Segundo relatório da PF, os itens foram vendidos a joalherias nos Estados Unidos por aliados do ex-presidente. A investigação afirma que o desvio ou a tentativa de desvio soma cerca de R$ 6,8 milhões.

Ao todo, Bolsonaro e mais 11 pessoas foram indiciadas pelo esquema.

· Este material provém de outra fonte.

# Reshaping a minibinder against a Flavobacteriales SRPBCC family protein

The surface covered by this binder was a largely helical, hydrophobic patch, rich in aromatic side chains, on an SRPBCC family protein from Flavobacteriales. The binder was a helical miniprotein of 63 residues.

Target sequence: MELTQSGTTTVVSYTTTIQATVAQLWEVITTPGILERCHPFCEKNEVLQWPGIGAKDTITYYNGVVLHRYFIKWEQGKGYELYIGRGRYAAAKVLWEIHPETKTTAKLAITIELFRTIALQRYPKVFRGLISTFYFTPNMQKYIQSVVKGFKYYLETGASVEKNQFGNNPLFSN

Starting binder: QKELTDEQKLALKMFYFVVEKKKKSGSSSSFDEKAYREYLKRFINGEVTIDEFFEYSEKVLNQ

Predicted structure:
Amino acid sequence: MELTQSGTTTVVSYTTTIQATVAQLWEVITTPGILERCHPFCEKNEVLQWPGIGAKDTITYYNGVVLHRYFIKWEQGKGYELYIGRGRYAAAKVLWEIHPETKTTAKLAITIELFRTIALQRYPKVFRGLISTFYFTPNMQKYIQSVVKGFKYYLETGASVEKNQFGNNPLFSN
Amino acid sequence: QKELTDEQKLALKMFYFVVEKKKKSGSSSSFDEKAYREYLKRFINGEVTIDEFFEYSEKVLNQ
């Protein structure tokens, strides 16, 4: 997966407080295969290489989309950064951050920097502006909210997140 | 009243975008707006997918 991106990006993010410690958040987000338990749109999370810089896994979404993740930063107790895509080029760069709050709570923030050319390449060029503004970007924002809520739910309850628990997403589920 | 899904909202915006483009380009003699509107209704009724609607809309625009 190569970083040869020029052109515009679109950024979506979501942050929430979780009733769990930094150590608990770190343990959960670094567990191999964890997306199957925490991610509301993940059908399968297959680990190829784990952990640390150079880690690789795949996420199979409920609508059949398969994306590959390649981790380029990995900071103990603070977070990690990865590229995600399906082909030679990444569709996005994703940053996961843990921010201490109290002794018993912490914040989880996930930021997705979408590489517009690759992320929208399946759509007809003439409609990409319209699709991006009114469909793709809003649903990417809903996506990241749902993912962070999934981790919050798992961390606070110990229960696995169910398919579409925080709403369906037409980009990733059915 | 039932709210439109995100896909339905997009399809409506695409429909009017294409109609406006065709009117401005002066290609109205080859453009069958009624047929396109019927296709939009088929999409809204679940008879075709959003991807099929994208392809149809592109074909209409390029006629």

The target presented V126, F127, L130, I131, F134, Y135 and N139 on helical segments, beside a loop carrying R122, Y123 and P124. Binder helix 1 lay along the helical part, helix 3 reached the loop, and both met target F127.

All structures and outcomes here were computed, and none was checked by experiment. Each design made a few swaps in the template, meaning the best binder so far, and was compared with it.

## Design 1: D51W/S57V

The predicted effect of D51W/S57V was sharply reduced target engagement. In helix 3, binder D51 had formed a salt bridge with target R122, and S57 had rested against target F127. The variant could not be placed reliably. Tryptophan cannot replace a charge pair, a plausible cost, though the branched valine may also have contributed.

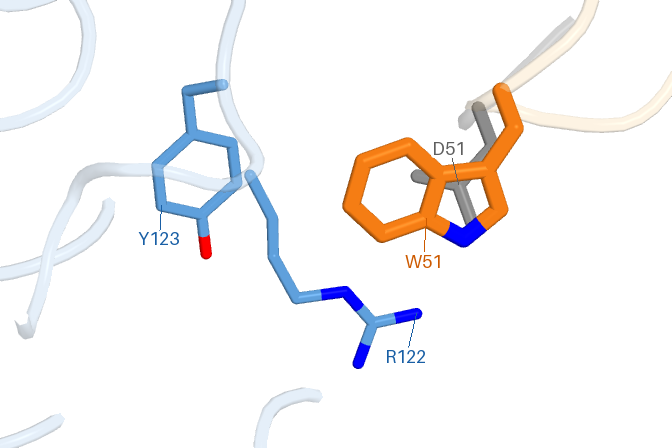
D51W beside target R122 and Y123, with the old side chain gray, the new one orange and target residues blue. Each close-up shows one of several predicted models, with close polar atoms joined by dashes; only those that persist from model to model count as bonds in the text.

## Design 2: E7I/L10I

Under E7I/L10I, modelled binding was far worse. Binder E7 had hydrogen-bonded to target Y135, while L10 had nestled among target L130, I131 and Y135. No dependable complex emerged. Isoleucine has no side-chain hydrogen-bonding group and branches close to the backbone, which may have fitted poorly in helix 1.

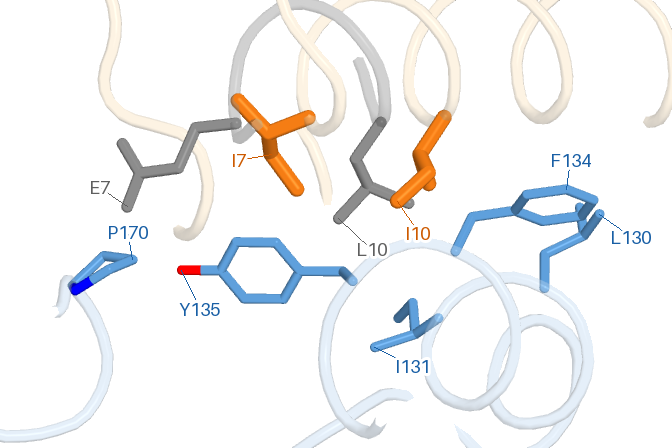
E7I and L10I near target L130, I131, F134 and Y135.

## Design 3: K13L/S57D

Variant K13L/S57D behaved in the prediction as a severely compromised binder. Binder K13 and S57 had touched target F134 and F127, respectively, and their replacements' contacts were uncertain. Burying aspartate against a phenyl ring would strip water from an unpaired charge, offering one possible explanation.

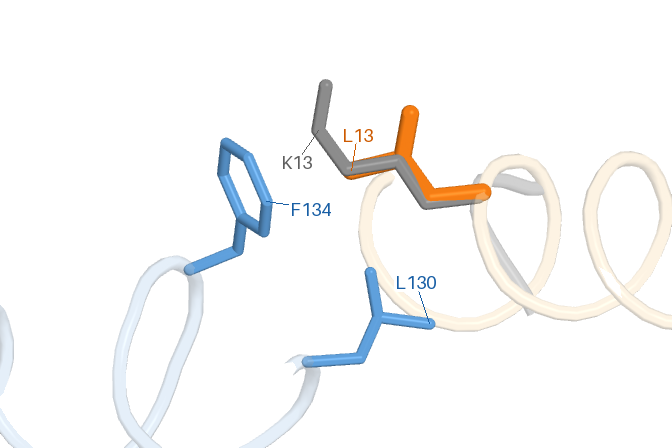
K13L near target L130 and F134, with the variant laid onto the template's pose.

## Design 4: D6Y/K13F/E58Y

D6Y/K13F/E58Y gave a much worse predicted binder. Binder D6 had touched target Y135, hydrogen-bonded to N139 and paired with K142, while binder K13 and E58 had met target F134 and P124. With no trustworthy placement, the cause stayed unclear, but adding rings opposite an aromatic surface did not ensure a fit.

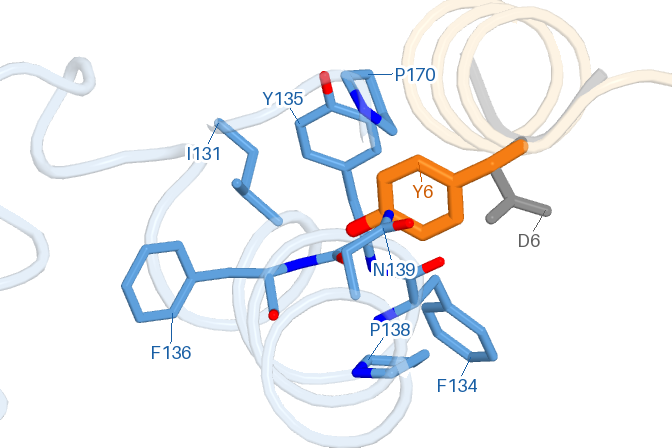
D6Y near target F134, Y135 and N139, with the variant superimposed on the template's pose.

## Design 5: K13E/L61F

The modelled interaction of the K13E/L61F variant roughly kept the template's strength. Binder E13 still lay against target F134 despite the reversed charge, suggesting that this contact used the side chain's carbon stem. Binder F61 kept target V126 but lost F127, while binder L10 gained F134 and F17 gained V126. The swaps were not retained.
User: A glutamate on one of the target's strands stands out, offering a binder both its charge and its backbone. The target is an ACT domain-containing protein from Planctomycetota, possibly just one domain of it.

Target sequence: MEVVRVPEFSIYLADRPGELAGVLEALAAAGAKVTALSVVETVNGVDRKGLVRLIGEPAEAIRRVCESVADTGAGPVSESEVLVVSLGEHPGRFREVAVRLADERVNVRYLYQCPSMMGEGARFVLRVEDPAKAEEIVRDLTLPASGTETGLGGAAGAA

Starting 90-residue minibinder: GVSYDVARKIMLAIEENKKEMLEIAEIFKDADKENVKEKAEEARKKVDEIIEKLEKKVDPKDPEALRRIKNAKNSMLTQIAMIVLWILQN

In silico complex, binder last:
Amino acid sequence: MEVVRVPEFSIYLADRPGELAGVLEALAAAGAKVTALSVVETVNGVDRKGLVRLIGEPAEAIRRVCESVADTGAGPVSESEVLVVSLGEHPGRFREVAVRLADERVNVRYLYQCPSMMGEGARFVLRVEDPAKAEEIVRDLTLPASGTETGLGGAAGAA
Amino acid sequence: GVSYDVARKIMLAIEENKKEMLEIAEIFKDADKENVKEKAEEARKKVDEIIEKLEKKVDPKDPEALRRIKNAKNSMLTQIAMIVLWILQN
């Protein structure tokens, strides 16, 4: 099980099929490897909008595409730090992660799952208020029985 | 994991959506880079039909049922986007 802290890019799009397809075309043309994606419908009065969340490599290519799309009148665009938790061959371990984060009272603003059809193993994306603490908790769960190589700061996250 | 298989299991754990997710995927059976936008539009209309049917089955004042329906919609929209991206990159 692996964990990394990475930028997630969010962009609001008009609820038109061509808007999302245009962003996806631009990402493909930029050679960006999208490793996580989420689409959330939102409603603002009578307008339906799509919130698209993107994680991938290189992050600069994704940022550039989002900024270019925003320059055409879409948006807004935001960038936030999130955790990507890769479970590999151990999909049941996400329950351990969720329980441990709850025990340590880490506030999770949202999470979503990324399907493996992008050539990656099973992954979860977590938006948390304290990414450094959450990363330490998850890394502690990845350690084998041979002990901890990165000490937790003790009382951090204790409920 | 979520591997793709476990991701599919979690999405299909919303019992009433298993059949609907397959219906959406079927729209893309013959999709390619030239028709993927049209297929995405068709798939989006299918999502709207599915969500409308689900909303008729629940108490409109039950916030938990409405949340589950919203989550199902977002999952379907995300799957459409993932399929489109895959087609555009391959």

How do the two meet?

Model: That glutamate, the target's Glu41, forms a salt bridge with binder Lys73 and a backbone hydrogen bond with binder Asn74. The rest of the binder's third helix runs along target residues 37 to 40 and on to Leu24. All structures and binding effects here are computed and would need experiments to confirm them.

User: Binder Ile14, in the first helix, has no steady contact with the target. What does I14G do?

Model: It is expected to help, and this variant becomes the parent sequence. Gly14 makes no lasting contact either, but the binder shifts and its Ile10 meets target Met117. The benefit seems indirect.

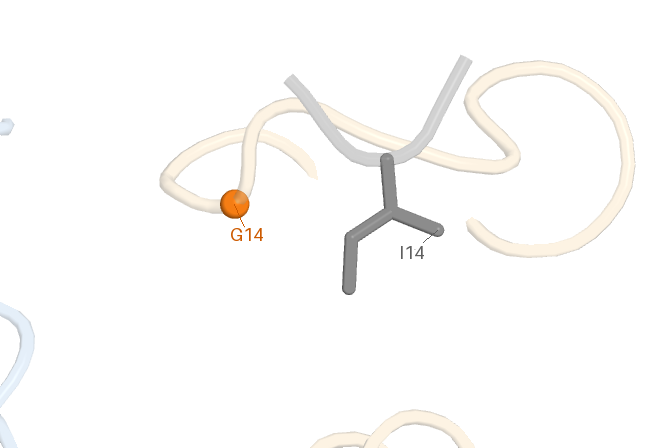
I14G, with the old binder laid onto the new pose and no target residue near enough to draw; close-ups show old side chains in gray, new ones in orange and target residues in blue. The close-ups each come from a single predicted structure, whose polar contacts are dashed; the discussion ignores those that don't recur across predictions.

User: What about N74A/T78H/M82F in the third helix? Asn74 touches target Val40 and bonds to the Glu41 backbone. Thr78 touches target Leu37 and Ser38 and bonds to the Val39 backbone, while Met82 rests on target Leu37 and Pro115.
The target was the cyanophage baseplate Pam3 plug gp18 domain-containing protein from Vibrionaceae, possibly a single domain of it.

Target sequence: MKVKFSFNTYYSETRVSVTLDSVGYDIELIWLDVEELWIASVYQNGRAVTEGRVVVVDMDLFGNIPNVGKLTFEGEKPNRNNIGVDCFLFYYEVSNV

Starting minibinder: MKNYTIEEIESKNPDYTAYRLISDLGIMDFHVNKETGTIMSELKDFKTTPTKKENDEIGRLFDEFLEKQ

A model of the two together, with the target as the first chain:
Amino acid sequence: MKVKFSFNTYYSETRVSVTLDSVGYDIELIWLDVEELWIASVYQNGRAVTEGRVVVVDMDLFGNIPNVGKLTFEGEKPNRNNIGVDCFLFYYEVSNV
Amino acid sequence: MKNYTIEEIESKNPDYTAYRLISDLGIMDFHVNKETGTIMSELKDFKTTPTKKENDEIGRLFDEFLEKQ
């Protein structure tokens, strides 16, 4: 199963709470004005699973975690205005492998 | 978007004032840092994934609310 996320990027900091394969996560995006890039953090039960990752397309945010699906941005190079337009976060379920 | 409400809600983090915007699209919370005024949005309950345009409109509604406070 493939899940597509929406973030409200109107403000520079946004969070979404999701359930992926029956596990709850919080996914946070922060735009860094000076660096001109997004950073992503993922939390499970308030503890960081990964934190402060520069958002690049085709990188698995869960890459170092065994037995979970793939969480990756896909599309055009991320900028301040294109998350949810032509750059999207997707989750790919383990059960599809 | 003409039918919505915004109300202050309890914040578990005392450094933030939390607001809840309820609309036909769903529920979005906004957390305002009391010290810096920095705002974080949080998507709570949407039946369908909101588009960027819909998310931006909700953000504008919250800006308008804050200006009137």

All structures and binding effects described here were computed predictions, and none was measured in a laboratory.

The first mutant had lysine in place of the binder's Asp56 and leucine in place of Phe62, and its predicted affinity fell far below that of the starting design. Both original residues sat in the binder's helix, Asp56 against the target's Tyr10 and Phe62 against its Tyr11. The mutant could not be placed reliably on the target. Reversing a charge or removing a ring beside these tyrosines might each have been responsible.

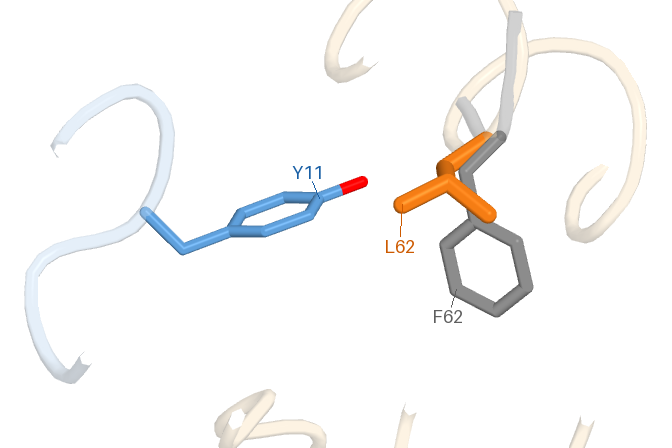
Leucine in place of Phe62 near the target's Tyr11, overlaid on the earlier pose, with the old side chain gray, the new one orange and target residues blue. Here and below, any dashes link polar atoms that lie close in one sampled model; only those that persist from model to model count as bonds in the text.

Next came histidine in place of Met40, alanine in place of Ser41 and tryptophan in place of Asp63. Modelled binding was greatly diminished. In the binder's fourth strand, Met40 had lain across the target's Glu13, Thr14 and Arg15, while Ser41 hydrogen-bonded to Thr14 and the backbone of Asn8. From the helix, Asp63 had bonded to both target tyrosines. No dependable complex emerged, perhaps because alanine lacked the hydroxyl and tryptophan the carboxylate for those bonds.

Leia abaixo quem são e quais os crimes:

Jair Bolsonaro, ex-presidente da República (associação criminosa, lavagem de dinheiro e apropriação de bens públicos); Fabio Wajngarten, advogado do ex-presidente (associação criminosa, lavagem de dinheiro); Mauro Cesar Barbosa Cid, tenente-coronel e ex-ajudante de ordens do ex-presidente (associação criminosa, lavagem de dinheiro e apropriação de bens públicos); Mauro Cesar Lorena Cid, general e pai de Mauro Cid (associação criminosa e lavagem de dinheiro); Frederick Wassef, advogado (associação criminosa e lavagem de dinheiro); Bento Albuquerque, ex-ministro de Minas e Energia (associação criminosa e apropriação de bens públicos); Marcos André dos Santos Soeiro, ex-assessor de Bento Albuquerque (associação criminosa e apropriação de bens públicos); Julio Cesar Vieira Gomes, ex-secretário da Receita Federal (associação criminosa, lavagem de dinheiro, apropriação de bens públicos e advocacia administrativa); Marcelo da Silva Vieira, ex-chefe do Gabinete de Documentação Histórica da Presidência da República (associação criminosa, lavagem de dinheiro e apropriação de bens públicos); José Roberto Bueno Júnior, ex-chefe de gabinete do Ministério de Minas e Energia (associação criminosa, lavagem de dinheiro e apropriação de bens públicos); Osmar Crivelati, assessor de Bolsonaro (associação criminosa e lavagem de dinheiro); Marcelo Costa Câmara, ex-assessor de Bolsonaro (lavagem de dinheiro).